Work to complete: Would you go through the records below and copy each line with the string "nanobody"?

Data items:
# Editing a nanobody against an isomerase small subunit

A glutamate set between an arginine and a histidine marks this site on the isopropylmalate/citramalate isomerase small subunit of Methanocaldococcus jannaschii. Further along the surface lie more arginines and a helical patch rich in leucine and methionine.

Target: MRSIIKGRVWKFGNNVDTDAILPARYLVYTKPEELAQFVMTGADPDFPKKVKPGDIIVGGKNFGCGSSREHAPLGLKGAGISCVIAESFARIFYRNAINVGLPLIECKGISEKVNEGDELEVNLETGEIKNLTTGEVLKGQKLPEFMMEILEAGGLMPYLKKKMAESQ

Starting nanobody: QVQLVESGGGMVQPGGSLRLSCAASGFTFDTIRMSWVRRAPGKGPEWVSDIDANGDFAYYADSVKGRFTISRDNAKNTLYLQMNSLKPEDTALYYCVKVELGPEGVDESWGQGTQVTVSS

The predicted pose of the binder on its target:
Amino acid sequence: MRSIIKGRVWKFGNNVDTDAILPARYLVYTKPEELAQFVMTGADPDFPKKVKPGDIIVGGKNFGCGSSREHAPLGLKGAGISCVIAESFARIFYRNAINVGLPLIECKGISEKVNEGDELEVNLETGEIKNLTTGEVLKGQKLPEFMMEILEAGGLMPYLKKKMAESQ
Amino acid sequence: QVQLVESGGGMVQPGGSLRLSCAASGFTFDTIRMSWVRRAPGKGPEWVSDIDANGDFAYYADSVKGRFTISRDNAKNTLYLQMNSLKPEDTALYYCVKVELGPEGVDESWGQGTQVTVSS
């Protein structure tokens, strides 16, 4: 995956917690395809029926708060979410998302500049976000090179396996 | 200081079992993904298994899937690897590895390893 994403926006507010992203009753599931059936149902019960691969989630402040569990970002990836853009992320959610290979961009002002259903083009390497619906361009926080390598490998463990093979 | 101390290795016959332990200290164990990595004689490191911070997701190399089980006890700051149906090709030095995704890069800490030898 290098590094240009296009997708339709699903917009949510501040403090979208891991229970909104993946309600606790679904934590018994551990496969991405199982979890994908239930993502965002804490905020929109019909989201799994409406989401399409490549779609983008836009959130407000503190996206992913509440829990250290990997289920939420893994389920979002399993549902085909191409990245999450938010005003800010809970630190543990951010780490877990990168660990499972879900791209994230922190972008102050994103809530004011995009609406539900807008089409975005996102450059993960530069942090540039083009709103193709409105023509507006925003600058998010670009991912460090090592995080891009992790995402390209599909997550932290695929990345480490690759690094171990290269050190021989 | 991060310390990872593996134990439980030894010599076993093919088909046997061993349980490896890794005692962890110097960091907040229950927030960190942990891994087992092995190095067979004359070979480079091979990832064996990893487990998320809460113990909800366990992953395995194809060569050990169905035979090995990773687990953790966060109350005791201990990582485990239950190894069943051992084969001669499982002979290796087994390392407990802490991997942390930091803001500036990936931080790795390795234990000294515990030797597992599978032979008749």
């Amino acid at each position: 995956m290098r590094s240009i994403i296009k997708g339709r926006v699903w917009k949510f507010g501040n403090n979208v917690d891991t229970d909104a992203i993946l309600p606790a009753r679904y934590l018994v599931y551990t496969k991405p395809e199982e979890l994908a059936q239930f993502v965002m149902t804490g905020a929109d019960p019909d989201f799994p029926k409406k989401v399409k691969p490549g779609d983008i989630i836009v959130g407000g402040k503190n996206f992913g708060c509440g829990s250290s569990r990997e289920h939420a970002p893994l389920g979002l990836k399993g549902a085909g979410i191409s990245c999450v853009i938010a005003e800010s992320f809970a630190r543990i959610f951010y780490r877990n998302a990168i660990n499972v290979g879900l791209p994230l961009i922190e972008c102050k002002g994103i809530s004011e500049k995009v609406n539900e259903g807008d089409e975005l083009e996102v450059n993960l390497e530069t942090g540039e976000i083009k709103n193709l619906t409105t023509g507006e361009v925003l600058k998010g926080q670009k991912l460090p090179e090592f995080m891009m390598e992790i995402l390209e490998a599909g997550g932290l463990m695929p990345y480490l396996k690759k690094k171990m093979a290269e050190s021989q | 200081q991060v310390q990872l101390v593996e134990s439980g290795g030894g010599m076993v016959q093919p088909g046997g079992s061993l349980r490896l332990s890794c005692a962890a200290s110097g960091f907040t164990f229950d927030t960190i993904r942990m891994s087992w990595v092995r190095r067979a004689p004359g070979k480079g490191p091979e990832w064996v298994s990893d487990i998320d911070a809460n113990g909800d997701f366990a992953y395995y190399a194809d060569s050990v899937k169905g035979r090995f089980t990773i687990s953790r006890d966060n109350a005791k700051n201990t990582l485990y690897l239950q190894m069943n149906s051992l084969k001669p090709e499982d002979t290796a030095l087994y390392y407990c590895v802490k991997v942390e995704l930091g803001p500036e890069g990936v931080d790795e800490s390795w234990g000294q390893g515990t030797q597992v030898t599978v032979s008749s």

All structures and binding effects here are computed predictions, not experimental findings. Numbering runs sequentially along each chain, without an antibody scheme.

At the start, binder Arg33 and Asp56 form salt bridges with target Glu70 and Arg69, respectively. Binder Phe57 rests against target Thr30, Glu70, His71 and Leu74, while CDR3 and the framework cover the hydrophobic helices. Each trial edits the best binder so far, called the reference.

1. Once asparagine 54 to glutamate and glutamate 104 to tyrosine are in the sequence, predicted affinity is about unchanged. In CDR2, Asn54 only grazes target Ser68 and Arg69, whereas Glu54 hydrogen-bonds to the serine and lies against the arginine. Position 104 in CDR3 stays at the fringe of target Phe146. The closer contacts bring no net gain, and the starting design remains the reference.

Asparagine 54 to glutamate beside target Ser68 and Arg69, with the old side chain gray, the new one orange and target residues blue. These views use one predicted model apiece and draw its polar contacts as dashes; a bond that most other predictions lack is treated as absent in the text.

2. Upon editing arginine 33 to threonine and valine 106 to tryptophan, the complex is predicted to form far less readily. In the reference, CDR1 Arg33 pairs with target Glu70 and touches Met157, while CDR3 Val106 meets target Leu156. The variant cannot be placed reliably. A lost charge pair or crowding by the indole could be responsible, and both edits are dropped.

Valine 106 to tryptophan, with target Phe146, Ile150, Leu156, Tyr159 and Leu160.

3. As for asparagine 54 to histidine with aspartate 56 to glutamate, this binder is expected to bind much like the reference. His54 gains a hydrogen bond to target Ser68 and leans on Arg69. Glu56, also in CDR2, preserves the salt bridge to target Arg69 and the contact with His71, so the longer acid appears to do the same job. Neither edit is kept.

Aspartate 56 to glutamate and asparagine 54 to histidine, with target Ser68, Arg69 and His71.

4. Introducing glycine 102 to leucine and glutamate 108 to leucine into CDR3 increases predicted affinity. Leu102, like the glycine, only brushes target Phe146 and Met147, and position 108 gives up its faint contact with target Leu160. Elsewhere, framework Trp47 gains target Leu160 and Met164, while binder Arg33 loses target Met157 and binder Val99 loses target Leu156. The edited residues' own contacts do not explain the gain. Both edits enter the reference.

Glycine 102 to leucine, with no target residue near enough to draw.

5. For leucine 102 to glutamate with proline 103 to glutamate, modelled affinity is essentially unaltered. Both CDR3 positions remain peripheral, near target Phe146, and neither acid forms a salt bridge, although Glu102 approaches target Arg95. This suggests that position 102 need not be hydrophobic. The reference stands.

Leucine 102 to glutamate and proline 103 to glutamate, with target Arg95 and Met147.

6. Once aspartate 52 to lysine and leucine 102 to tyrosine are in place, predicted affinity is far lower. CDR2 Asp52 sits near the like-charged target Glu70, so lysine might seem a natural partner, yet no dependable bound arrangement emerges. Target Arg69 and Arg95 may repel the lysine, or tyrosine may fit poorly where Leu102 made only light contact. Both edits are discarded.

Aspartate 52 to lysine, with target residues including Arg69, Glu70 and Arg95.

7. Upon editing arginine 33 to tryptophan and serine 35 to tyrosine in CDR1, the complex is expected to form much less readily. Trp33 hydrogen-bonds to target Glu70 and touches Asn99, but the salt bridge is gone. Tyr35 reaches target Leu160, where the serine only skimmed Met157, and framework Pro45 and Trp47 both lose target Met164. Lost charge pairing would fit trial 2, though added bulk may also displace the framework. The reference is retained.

Written reply:
# Editing a nanobody against an isomerase small subunit
Starting nanobody: QVQLVESGGGMVQPGGSLRLSCAASGFTFDTIRMSWVRRAPGKGPEWVSDIDANGDFAYYADSVKGRFTISRDNAKNTLYLQMNSLKPEDTALYYCVKVELGPEGVDESWGQGTQVTVSS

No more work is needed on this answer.